-- Given information follows --
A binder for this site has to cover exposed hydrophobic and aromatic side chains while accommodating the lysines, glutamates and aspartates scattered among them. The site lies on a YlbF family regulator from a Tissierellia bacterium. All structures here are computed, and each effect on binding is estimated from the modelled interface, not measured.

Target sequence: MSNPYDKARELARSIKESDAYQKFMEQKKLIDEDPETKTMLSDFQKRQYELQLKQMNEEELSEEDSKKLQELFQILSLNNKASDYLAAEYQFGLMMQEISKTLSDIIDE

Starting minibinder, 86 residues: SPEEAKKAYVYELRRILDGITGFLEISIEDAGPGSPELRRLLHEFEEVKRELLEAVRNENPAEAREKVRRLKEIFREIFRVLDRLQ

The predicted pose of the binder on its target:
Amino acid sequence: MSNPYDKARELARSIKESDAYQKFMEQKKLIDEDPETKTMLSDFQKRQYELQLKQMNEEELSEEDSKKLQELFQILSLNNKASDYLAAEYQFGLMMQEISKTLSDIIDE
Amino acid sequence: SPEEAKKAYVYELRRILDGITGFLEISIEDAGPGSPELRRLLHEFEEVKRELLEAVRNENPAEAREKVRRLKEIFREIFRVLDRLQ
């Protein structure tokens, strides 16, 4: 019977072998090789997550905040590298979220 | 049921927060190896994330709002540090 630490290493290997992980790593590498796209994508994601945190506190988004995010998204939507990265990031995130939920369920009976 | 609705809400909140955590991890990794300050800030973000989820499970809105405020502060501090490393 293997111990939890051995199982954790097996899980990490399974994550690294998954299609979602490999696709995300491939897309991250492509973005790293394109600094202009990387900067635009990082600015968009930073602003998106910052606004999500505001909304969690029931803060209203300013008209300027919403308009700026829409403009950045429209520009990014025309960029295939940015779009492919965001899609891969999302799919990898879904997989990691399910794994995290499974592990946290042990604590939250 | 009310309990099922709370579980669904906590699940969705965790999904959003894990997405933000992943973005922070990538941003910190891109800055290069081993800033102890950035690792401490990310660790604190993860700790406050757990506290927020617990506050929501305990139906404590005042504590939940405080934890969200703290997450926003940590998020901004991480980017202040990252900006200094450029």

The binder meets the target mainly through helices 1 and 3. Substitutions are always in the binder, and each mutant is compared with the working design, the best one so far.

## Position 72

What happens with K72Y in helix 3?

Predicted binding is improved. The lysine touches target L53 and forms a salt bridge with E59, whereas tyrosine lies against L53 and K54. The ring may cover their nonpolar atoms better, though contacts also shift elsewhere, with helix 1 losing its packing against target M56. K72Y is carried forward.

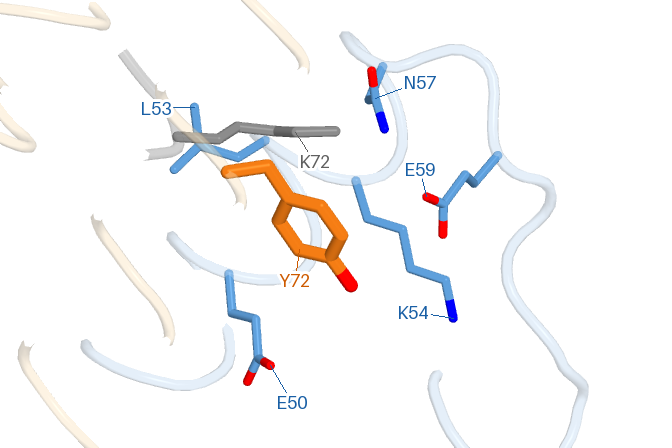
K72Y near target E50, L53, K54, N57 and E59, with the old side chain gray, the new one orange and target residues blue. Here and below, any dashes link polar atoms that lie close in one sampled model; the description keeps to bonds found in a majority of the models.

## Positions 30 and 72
-- Given information concluded --
Your objective - Across the whole listing above, report each line that includes "cover".

Answer -
A binder for this site has to cover exposed hydrophobic and aromatic side chains while accommodating the lysines, glutamates and aspartates scattered among them. The site lies on a YlbF family regulator from a Tissierellia bacterium. All structures here are computed, and each effect on binding is estimated from the modelled interface, not measured.
Predicted binding is improved. The lysine touches target L53 and forms a salt bridge with E59, whereas tyrosine lies against L53 and K54. The ring may cover their nonpolar atoms better, though contacts also shift elsewhere, with helix 1 losing its packing against target M56. K72Y is carried forward.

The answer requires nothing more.